For developers

Build against Eldric
like you would against OpenAI.

The public API is OpenAI-compatible. Tooling written for the OpenAI SDK works against an Eldric server with one line changed — the base URL. The full reference lives in the documents below.


Three documents

Pick the one that fits your level.

api-public

Edge-reachable endpoints only. One line per endpoint. The first place to look if you are integrating from outside the LAN.

api-endpoints

The complete endpoint surface, grouped by component (Edge, Controller, Router, Data, Agent, Media, Comm, Science, Training, IoT, Swarm, NOVA, etc.).

features-catalog

Eighteen domains, every shipped feature, what is currently work-in-progress. The catalogue behind every page on the site.


Talking to an Eldric server

Drop-in OpenAI replacement.

Assuming an Eldric server is reachable at https://eldric.local and you have an API key from the Admin Console, your existing OpenAI-shaped code works unchanged after pointing the base URL at Eldric.

Need to install Eldric first? Start at get-started; the post-install setup (admin signup, license, first KB) lives on first-run. This page assumes the server is already up.

Curl

curl https://eldric.local/v1/chat/completions \
  -H "Authorization: Bearer $API_KEY" \
  -H "Content-Type: application/json" \
  -d '{
    "model": "llama-3.3-70b",
    "messages": [{"role":"user","content":"Hello."}],
    "stream": true
  }'

OpenAI SDK (Python)

from openai import OpenAI
client = OpenAI(
    base_url="https://eldric.local/v1",
    api_key="$API_KEY",
)
resp = client.chat.completions.create(
    model="llama-3.3-70b",
    messages=[{"role":"user","content":"Hello."}],
)

Existing tooling — LangChain, LlamaIndex, Continue, Cursor, anything that consumes the OpenAI API — works after pointing the base URL at Eldric.


Going deeper

Beyond chat.

Agents & workflows

Build a multi-step ReAct loop with /api/v1/agent/chat.
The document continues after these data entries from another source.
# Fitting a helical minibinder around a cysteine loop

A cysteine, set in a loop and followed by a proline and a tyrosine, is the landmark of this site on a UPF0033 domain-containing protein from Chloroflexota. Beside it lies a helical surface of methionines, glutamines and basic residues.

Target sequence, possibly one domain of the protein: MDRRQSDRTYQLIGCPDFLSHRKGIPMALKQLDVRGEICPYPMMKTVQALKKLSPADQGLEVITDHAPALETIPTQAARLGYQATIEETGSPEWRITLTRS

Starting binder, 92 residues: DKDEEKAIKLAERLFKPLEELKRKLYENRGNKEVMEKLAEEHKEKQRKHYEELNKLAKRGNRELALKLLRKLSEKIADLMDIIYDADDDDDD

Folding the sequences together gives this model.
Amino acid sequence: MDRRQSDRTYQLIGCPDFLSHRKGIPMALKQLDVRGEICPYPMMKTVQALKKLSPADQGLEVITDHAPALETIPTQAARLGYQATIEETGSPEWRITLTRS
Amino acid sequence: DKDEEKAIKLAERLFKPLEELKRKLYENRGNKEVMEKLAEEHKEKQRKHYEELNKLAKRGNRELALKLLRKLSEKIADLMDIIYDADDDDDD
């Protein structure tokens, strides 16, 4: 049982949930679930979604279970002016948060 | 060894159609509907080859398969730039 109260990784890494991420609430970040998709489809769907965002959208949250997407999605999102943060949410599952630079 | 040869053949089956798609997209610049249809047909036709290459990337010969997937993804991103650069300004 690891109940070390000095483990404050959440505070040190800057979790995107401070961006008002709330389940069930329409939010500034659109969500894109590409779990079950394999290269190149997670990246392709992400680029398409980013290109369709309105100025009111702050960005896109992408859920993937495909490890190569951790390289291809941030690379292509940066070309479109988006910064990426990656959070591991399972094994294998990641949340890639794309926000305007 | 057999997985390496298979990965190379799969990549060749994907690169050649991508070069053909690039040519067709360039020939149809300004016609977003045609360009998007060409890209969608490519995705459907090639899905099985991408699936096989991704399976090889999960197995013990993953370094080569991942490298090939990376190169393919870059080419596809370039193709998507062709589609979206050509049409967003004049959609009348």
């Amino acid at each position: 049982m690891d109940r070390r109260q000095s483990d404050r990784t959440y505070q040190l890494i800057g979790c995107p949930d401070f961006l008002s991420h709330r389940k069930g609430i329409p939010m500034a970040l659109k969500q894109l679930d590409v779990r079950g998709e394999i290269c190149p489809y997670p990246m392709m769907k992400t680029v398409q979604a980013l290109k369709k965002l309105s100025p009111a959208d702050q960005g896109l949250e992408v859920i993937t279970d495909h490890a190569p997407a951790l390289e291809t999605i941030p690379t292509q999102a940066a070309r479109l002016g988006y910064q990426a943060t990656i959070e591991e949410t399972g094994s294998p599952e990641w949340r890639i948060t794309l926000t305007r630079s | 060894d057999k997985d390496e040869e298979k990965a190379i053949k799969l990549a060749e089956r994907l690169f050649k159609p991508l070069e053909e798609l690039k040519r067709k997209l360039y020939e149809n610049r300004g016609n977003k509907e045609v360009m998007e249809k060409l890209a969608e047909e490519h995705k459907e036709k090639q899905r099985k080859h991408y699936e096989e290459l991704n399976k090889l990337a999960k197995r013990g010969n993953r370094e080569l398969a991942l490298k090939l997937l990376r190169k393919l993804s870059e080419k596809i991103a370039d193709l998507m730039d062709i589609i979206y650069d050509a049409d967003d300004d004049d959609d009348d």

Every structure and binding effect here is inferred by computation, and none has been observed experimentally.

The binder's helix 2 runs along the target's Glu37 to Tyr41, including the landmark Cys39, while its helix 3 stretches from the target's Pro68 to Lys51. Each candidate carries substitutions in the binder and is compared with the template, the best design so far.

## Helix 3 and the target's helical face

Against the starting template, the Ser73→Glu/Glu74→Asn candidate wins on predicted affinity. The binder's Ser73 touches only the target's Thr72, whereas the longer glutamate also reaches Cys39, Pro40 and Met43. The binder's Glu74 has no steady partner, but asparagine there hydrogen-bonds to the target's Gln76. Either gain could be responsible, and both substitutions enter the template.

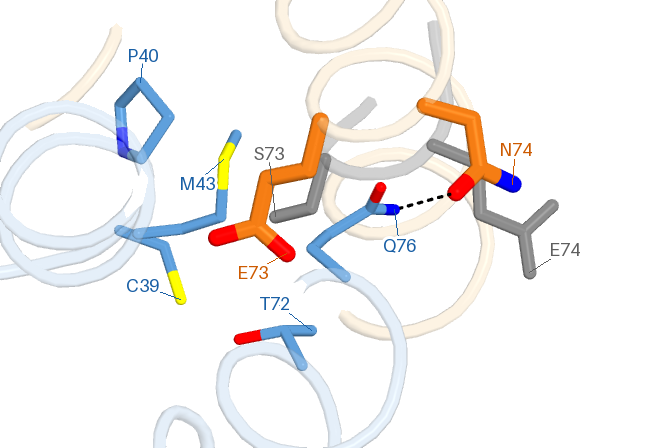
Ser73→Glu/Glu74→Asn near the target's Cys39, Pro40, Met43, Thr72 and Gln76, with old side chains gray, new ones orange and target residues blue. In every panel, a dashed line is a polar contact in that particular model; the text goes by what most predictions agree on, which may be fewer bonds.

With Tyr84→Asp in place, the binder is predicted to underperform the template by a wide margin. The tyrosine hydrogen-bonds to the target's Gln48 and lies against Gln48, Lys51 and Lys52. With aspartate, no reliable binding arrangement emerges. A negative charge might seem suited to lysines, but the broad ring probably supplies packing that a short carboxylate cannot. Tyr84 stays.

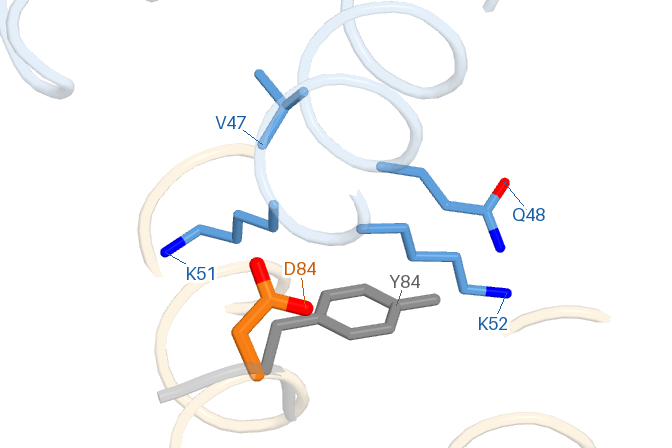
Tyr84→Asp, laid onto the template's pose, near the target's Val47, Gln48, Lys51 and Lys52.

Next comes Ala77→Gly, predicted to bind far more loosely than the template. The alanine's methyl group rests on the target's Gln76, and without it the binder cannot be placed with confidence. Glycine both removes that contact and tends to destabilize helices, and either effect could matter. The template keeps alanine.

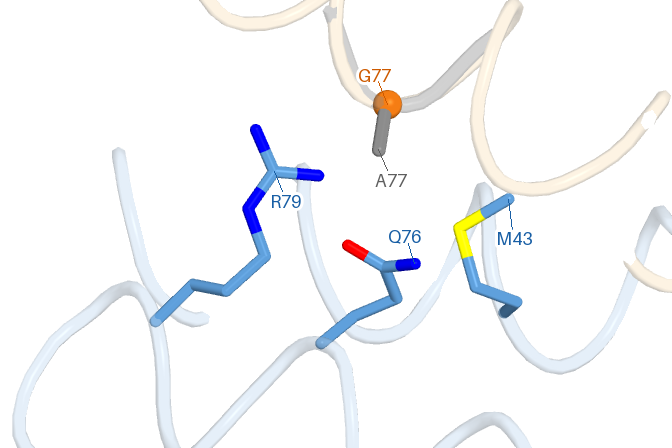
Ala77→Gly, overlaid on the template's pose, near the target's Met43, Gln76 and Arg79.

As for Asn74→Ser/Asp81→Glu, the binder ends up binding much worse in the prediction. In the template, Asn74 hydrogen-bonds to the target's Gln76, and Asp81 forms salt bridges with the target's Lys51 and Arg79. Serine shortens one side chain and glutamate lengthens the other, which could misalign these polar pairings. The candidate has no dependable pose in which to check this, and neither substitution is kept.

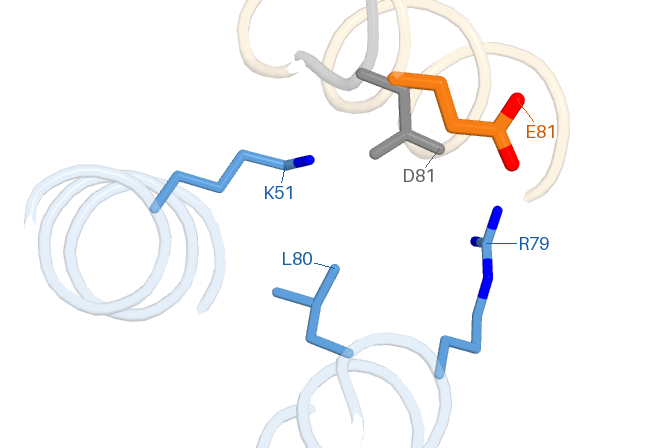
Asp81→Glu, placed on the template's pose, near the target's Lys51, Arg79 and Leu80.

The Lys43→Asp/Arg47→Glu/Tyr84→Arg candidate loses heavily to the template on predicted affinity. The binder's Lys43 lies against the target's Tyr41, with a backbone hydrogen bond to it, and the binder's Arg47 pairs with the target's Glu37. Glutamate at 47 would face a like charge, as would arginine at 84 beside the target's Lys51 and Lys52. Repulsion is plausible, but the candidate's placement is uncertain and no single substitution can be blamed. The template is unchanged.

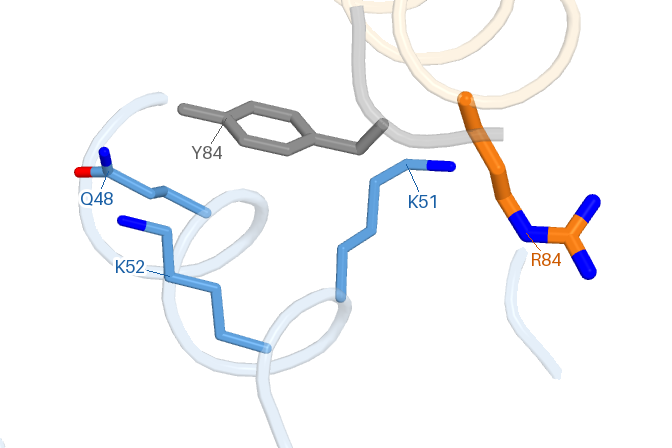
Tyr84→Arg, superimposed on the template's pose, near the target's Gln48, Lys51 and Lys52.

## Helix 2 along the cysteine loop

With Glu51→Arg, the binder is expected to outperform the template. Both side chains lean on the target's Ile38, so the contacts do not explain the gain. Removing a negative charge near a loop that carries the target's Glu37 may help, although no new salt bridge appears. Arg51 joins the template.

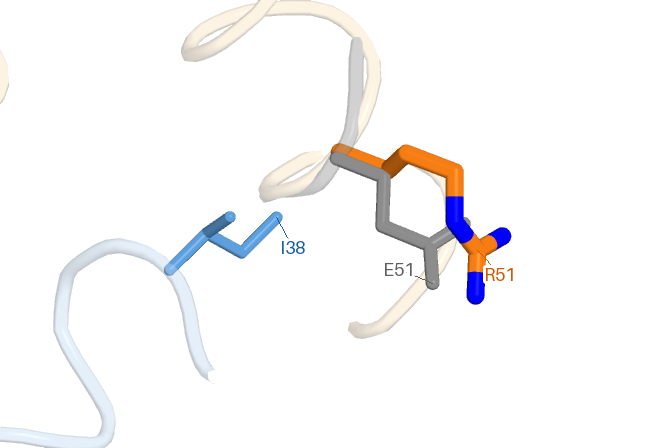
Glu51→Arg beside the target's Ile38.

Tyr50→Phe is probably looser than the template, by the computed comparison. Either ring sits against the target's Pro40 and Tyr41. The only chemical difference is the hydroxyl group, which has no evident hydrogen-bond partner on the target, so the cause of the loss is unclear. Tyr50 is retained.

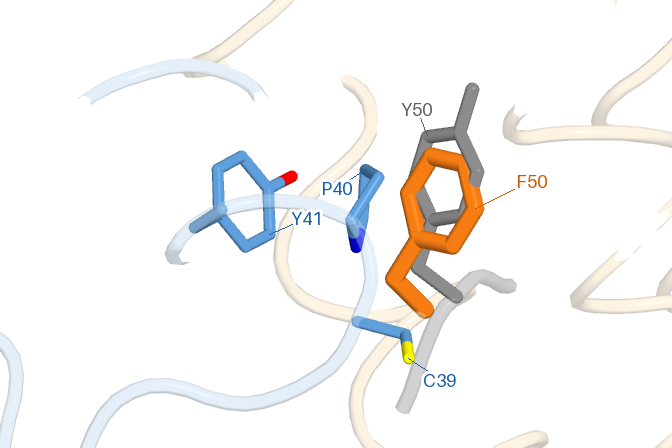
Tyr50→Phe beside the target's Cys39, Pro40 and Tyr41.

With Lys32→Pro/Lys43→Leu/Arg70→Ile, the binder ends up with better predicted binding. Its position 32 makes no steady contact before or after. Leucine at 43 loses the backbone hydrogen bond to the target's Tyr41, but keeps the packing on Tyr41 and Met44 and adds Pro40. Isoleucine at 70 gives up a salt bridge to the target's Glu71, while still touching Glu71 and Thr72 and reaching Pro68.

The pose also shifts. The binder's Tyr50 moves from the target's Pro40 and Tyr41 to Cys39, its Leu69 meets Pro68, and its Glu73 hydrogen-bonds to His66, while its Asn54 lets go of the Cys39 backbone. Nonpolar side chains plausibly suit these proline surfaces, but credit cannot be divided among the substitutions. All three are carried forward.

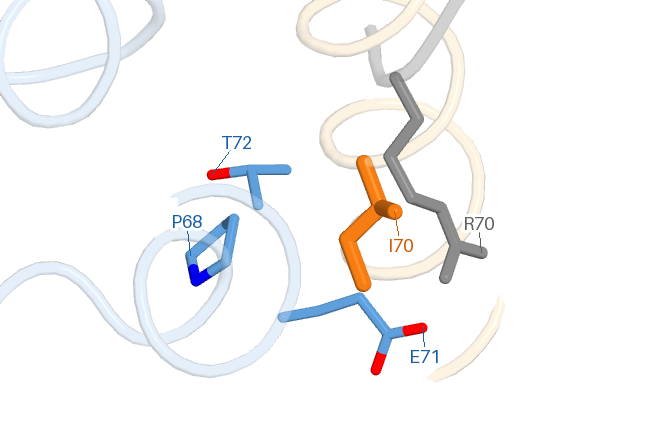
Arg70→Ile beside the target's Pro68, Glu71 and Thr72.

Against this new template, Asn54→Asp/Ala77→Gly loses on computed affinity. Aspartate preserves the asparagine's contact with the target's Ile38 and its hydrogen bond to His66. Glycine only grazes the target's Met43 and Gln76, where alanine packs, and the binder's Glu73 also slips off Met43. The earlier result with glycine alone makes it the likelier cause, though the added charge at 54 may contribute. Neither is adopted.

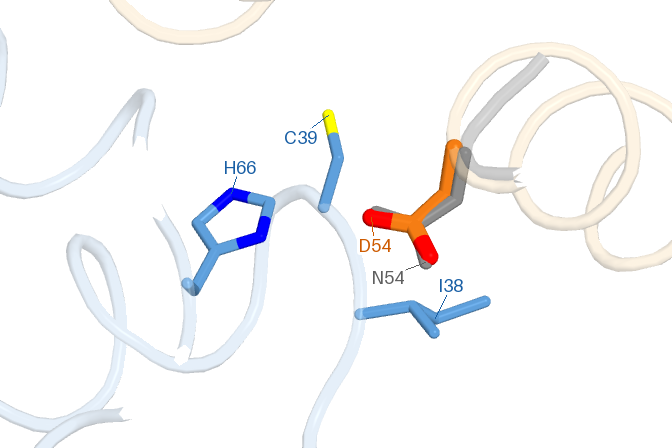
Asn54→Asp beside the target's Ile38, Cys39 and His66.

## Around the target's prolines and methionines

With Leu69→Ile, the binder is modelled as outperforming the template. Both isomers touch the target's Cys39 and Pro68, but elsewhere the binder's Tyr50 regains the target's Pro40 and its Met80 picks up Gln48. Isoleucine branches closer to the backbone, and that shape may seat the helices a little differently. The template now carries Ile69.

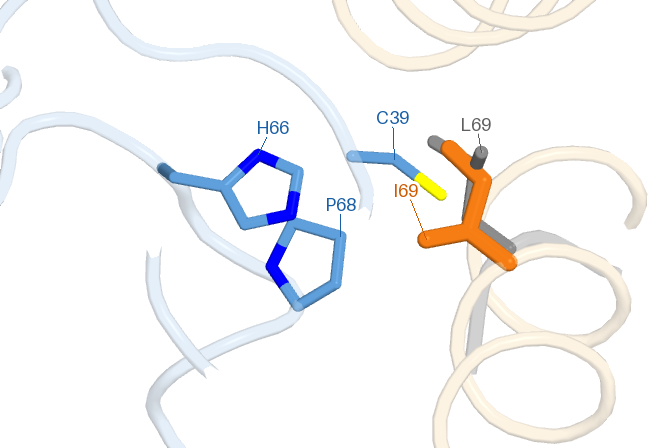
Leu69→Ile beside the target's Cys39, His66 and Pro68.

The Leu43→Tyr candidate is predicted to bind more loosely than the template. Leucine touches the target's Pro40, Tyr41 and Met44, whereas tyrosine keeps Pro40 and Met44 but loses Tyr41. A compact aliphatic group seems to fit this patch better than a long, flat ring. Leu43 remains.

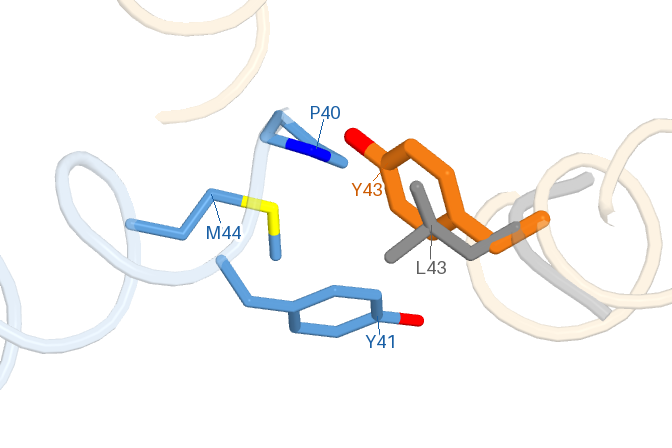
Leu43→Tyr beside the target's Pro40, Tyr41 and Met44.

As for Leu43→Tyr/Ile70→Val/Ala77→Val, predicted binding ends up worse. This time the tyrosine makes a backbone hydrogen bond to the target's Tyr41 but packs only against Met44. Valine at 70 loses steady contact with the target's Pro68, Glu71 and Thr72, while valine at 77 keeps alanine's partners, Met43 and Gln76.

Decompose complex queries with /api/v1/agent/decompose. Run multiple agents in parallel with /api/v1/agent/multi.

Training

Create a fine-tune job at /api/v1/jobs with LoRA, QLoRA, SFT, or DPO. The dataset can be local JSONL or pulled from a data worker.

Plugins

Plugins are Python or JavaScript add-ons that the chat shell loads at runtime. Five plugin types: Tool, Filter, Pipe, Action, Widget. Install from the marketplace at /api/v1/marketplace/catalog.

Webhooks

Subscribe to events at /api/v1/webhooks/subscriptions. Each outbound POST is signed with HMAC-SHA256. Failed deliveries auto-disable after the threshold.

xLSTM workloads

The xlstmd daemon hosts brain-inspired predictive workloads — policy execution, multi-horizon forecasting, vision encoding, associative retrieval — behind a single OpenAI-compatible endpoint. See xlstmd page.